- Activity
Scan the material below for lines with the string "reference". State how many there are and nothing else.

- Provided information
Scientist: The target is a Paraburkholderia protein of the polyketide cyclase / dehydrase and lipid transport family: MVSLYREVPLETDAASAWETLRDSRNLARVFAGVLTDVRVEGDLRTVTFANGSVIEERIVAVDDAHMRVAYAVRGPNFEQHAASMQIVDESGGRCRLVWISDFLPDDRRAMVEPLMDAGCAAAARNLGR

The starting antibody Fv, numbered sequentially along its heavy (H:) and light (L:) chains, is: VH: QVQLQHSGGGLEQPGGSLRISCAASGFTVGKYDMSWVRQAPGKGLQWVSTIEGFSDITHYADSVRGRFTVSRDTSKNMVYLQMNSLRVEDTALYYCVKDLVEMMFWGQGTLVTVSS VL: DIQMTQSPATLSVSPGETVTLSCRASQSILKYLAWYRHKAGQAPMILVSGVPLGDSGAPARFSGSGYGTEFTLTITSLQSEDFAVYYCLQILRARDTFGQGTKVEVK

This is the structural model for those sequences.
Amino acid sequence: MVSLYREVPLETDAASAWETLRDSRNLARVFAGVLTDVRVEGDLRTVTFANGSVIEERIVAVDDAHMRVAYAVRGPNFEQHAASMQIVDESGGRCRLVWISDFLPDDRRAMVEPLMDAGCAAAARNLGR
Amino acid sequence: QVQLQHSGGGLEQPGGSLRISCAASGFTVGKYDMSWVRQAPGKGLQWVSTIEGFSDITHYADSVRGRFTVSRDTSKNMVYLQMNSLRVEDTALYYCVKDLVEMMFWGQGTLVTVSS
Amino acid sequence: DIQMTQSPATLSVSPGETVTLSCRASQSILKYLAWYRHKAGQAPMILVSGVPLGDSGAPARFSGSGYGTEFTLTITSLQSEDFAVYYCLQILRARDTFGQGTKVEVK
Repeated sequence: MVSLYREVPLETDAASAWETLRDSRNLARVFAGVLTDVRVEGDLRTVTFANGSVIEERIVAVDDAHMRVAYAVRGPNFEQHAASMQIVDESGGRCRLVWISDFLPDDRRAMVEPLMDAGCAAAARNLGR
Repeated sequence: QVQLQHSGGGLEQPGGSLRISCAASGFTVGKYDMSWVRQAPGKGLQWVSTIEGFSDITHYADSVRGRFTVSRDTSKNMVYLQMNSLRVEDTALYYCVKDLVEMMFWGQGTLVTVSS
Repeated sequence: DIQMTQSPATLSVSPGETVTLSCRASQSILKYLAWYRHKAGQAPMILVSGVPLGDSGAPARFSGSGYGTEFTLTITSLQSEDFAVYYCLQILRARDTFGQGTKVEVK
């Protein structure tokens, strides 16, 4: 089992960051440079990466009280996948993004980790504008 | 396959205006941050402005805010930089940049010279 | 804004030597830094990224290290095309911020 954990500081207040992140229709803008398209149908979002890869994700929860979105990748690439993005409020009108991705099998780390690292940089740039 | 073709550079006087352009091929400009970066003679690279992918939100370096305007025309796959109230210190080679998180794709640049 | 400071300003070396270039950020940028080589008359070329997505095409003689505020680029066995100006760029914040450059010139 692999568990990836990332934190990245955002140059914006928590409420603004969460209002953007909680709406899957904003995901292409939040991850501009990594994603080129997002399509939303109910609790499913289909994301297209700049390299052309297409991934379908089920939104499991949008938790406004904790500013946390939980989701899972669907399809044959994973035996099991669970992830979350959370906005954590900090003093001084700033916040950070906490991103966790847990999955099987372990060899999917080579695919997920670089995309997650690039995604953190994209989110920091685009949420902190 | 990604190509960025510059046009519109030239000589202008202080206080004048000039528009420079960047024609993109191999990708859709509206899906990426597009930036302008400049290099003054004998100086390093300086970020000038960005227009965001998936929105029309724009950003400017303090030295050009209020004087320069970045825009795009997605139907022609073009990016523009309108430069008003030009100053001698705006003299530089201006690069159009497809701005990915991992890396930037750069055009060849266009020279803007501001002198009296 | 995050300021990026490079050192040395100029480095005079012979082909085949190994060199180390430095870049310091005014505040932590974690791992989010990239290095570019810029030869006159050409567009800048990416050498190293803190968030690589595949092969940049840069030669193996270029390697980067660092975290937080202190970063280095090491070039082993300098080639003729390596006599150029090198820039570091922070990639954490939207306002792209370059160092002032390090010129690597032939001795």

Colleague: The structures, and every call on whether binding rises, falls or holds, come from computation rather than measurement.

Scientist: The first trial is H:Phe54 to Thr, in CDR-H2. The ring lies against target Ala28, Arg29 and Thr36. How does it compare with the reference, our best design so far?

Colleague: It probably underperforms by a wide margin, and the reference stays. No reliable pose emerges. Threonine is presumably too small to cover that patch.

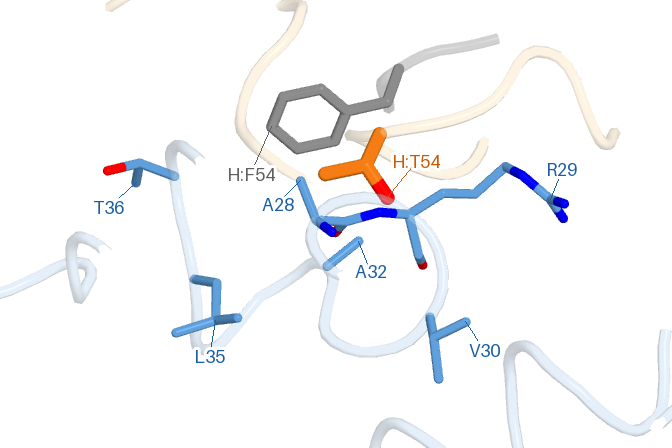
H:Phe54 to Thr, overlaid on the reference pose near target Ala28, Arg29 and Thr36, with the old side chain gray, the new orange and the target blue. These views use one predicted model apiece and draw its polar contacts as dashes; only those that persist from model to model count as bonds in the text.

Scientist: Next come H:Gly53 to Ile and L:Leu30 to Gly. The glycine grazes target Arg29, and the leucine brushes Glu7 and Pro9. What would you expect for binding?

- Your response
3